Home-cooked versus commercial pet food
The saying goes, “you are what you eat”. The same applies to dogs. It’s natural to want to feed our dogs the healthiest diet to improve the quality of their lives. One of the common questions asked is “should I give my dog home-cooked food or commercial pet food?”. There is no simple answer, but by making informed choices, you can look after your pet’s nutrition effectively.
Making your own dog food has the advantage of giving you complete control over what your dog eats. This makes home-cooked food a great option for dogs with food sensitivities or health concerns. Having said that, the two most important issues to consider with a home-cooked diet is food safety and nutritional integrity.

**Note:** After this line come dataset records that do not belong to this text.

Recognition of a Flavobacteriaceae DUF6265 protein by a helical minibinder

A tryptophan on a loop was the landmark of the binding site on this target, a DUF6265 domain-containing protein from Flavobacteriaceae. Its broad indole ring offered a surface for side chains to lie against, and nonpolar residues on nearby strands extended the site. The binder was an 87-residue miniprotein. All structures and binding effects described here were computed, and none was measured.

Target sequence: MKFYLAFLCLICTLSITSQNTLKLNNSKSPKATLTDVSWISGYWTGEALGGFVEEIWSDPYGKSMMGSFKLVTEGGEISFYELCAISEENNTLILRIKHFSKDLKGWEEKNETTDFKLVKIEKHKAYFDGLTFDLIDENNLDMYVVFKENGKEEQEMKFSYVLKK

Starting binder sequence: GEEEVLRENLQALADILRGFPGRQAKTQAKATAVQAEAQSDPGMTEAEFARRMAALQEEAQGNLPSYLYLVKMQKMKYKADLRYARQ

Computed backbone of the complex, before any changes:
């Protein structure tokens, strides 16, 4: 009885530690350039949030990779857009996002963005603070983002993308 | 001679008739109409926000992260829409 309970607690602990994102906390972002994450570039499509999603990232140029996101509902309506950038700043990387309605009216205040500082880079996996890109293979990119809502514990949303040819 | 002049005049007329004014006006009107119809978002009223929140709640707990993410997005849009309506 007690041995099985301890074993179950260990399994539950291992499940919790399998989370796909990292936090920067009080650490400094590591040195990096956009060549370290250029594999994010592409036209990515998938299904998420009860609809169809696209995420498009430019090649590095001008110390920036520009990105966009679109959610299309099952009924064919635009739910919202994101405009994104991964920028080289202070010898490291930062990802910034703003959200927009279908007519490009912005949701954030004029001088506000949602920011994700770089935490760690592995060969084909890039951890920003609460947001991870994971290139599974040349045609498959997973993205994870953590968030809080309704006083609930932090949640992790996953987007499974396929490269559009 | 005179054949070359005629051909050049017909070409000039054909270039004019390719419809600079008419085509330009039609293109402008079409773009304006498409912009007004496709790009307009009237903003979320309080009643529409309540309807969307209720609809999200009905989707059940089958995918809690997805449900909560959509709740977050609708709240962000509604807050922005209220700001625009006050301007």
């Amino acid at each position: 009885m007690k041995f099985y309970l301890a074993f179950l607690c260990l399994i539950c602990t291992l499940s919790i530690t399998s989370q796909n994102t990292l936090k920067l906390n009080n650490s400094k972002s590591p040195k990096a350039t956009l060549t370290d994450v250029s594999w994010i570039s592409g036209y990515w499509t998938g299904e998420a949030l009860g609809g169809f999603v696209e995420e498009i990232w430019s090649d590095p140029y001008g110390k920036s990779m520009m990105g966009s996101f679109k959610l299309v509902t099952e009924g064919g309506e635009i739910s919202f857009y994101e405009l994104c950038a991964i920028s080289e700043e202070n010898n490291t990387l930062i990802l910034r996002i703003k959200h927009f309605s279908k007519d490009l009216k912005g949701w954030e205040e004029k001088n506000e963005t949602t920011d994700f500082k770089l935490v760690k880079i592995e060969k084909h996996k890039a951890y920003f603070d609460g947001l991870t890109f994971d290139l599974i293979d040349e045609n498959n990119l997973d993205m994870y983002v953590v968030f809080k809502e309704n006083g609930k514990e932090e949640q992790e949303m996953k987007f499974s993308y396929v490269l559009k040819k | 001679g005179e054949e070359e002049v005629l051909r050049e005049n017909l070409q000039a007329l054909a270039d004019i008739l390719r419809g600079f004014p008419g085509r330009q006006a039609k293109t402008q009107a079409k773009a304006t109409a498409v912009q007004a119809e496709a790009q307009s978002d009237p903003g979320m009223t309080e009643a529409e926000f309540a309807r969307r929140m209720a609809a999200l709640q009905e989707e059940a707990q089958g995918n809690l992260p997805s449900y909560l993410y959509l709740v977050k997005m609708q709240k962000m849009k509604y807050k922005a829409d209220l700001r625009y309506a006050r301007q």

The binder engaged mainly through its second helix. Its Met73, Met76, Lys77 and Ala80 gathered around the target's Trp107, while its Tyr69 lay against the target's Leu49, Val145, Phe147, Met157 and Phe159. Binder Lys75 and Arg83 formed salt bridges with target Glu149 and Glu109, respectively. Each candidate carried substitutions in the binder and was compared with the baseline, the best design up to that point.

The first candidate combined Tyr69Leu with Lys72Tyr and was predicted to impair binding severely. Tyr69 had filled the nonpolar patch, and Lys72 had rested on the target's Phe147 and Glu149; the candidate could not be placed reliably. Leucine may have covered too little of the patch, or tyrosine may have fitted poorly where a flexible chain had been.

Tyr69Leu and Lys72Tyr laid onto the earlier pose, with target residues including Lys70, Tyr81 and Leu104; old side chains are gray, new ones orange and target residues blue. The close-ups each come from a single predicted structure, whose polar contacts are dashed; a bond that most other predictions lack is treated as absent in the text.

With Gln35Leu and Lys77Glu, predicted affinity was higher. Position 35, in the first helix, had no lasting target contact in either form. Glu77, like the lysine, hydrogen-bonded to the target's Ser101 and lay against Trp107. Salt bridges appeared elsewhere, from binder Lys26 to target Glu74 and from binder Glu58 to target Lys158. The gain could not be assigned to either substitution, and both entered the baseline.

Focusing on nutritional integrity, a study published in the Journal of Nutritional Science, 25 September 2014, titled “Evaluation of the owner’s perception in the use of homemade diets for the nutritional management of dog” found that most homemade diets lack essential nutrients. There are two reasons for this:
A home-cooked diet requires an understanding of your pet’s nutritional requirements, the composition of food substances, the formulation process and much more. For instance, a puppy requires a higher amount of energy, protein, calcium, and phosphorus for growth compared to a senior dog. Many times humans may not fully understand these nutritional needs when providing a homemade diet. Even diets based on wholesome, fresh ingredients can still come up low in various vitamins and minerals.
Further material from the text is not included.